Vertebrate Night Vision: An Adaptation Made Possible by Bacteria

Vertebrate+Night+Vision%3A+An+Adaptation+Made+Possible+by+Bacteria

Photo by Angela Liang/ UCSD Guardian

Chelsea Blankenchip, Contributing Writer

Researchers with the UC San Diego department of molecular biology recently traced the evolution of a key vertebrate eye protein to bacteria. More specifically, they found that the gene for vertebrate interphotoreceptor retinoid-binding protein was acquired through interdomain horizontal gene transfer from bacteria over 500 million years ago. 

In an article published in PNAS, researchers from Dr. Matthew Daugherty’s lab show that IRBP was acquired by the ancestor of all vertebrates — organisms with a backbone, including fish, amphibians, birds, and mammals — via iHGT.

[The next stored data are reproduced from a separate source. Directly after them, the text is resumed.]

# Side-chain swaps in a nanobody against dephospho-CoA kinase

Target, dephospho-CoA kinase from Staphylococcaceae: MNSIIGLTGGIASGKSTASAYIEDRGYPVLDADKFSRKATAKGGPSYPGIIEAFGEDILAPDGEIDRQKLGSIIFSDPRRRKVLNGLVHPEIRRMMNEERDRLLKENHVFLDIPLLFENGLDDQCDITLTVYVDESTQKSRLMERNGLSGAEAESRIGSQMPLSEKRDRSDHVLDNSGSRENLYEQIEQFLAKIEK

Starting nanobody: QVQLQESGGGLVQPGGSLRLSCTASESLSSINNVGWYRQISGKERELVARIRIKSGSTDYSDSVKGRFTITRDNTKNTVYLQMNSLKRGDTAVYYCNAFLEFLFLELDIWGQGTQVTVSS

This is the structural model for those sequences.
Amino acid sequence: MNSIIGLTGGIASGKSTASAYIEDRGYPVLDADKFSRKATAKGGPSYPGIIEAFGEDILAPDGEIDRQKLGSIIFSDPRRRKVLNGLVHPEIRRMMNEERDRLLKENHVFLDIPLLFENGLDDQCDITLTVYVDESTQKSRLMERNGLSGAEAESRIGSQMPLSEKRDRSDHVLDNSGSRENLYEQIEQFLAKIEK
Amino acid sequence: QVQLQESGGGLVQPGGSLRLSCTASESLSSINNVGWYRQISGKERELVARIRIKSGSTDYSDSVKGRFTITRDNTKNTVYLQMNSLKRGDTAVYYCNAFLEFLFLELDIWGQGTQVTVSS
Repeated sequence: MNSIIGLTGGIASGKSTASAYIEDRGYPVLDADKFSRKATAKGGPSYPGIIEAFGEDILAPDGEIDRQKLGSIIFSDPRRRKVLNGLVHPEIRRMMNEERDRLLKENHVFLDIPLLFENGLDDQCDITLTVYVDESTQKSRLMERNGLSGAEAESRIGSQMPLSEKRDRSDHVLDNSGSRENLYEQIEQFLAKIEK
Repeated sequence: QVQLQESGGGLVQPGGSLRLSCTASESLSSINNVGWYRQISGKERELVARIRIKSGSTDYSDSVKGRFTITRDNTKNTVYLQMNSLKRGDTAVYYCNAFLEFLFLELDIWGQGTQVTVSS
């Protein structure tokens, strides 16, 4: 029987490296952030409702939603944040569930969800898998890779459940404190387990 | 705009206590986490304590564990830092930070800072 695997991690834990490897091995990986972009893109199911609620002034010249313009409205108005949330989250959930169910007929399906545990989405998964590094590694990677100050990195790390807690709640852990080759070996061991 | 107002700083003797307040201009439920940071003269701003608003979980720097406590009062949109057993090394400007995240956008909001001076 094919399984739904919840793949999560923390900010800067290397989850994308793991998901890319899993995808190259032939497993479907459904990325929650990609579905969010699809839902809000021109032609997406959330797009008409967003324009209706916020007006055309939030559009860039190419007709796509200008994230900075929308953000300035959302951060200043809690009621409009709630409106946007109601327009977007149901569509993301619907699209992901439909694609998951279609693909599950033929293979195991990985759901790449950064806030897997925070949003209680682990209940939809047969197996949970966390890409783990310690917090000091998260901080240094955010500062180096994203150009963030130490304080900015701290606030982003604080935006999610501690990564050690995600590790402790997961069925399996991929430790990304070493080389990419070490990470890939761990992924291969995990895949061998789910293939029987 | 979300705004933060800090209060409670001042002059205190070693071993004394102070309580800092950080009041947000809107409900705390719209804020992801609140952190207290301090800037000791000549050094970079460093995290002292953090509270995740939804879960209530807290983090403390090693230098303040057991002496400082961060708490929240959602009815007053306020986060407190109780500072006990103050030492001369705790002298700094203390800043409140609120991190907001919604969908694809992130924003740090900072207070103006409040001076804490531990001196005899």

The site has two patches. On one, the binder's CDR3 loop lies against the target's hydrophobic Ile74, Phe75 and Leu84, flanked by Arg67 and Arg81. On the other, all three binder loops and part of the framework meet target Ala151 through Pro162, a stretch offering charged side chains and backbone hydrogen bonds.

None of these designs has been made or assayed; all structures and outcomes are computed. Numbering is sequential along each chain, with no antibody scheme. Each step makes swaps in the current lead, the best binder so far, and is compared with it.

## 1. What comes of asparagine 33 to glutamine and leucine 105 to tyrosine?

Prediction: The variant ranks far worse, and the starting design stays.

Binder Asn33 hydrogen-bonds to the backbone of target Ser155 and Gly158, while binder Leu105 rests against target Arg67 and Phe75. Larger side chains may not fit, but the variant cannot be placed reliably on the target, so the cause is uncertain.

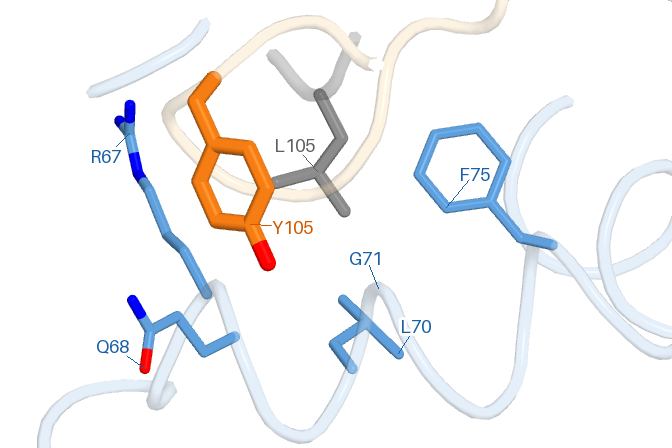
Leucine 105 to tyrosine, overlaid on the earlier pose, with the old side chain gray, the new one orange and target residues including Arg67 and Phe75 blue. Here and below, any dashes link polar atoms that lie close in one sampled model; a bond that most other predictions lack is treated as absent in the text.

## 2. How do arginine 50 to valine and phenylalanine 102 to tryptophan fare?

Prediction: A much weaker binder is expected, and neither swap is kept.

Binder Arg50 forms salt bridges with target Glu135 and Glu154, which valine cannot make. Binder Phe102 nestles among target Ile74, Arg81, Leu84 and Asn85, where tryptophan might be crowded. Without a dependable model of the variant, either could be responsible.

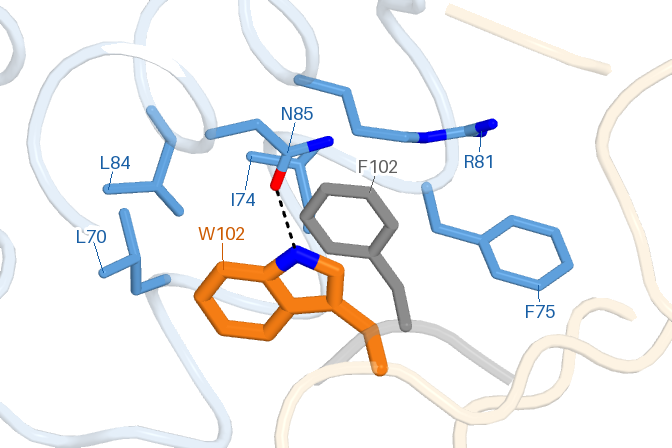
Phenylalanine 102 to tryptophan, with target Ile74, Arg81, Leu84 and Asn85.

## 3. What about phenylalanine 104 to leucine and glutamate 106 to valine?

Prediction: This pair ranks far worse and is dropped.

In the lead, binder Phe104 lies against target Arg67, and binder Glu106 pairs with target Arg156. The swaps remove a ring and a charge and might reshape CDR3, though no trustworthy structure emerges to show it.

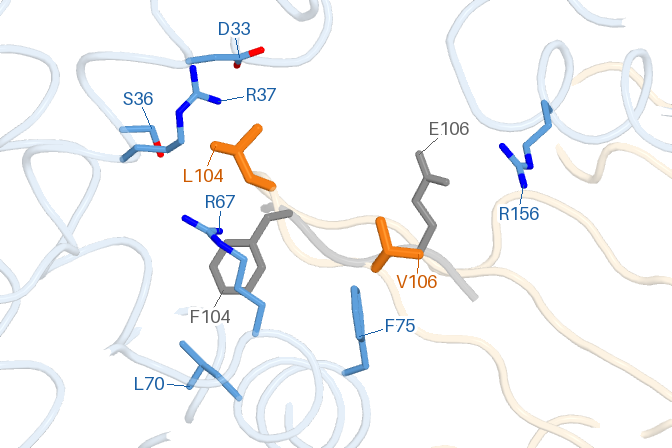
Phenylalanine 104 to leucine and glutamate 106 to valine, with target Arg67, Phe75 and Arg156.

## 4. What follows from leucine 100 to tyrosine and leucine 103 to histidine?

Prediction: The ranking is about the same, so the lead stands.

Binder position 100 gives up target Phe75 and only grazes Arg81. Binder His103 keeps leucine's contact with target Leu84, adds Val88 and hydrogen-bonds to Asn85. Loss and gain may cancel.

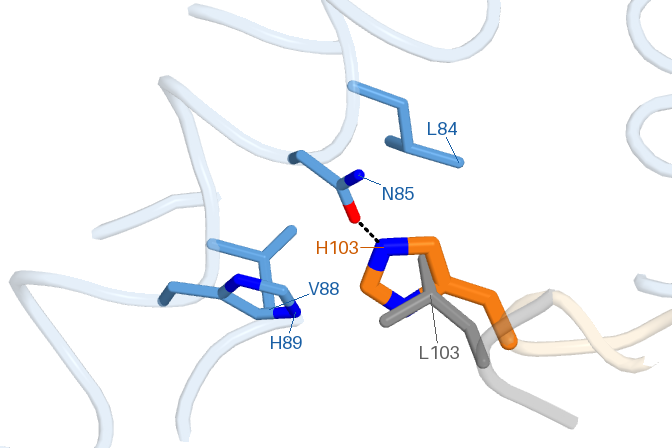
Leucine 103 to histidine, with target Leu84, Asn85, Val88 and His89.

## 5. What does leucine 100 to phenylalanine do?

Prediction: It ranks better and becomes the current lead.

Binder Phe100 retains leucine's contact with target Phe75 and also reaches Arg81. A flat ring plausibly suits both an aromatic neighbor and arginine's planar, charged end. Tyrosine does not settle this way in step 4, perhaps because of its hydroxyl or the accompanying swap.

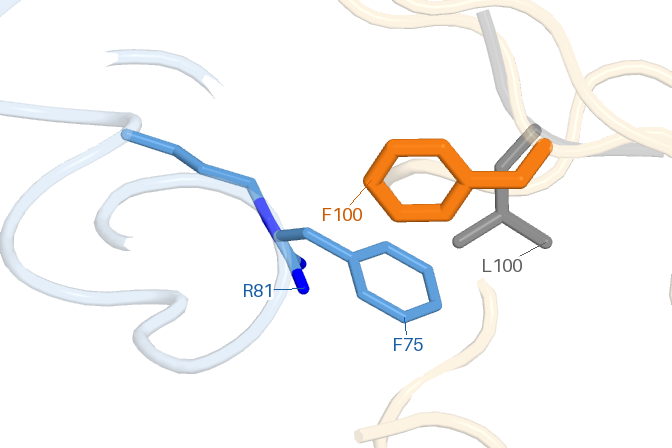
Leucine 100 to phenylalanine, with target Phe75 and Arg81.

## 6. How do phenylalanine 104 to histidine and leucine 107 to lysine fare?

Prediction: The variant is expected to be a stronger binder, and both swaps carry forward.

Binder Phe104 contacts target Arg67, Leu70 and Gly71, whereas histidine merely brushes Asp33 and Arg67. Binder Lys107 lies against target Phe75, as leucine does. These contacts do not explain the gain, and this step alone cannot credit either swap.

Horizontal gene transfer is the transfer of genetic information from one organism to another without the means of reproduction. HGT is a well-known way for bacteria to share genes with each other and adapt to their environments. However, iHGT, or HGT between different branches of life, is quite rare. In fact, there is currently speculation as to how a bacterial gene could be transferred to a vertebrate ancestor. 

IRBP plays a critical role in the functioning of the vertebrate eye. In invertebrates, organisms without a backbone, light is sensed using retinoids. A specific wavelength of light changes the shape of the retinoid, allowing it to sense light. For the retinoid to be regenerated to the light-sensing form, it must be hit with a different wavelength of light. The process of light sensing and regeneration of receptors occurs in the same cell.

In the photoreceptor cells of the vertebrate eye, light also changes the shape of retinoids, allowing for light to be sensed. Once the retinoid’s shape is changed and can no longer sense light, IRBP shuttles it to retinal pigment epithelium cells where the light-sensing retinoid can be regenerated. IRBP serves as the go-between that transfers retinoids between photoreceptor and retinal pigment epithelium cells. As the shuttle, IRBP contributes to the division of light sensing and retinoid regeneration. 

The separation of light sensing and regeneration means that light is not required to regenerate light-sensing retinoids. This adaptation helps vertebrates see in low light conditions, as any visible light is devoted to sensing instead of sensing and regenerating. 

IRBP is a very important part of vertebrate vision. Mutation of IRBP in humans can result in retinitis pigmentosa and retinal dystrophy, which can both lead to blindness. 

The research on IRBP highlights iHGT as an underappreciated path for evolution. Most of us think of evolution as a process through which genes are inherited vertically from parents and changed and modified along the way. 

However, Daugherty notes, “This is a case where an entirely new genetic material can have this massive consequence on a given evolutionary lineage like vertebrates. Suddenly, there is this new genetic material that doesn’t exist in the ancestral species or sister species. That’s just going to change the entire evolutionary trajectory.”

The existence of iHGT means that there may still be mysteries out there relating to how certain functions in vertebrates evolved. “Even in a system that has been studied incredibly well like the vertebrate eye, [there are] still potentially surprises about the evolutionary origin of these genes,” Daugherty said.

The lead author on the paper, Chinmay Kalluraya is a former UCSD undergraduate student and is now a graduate student at MIT.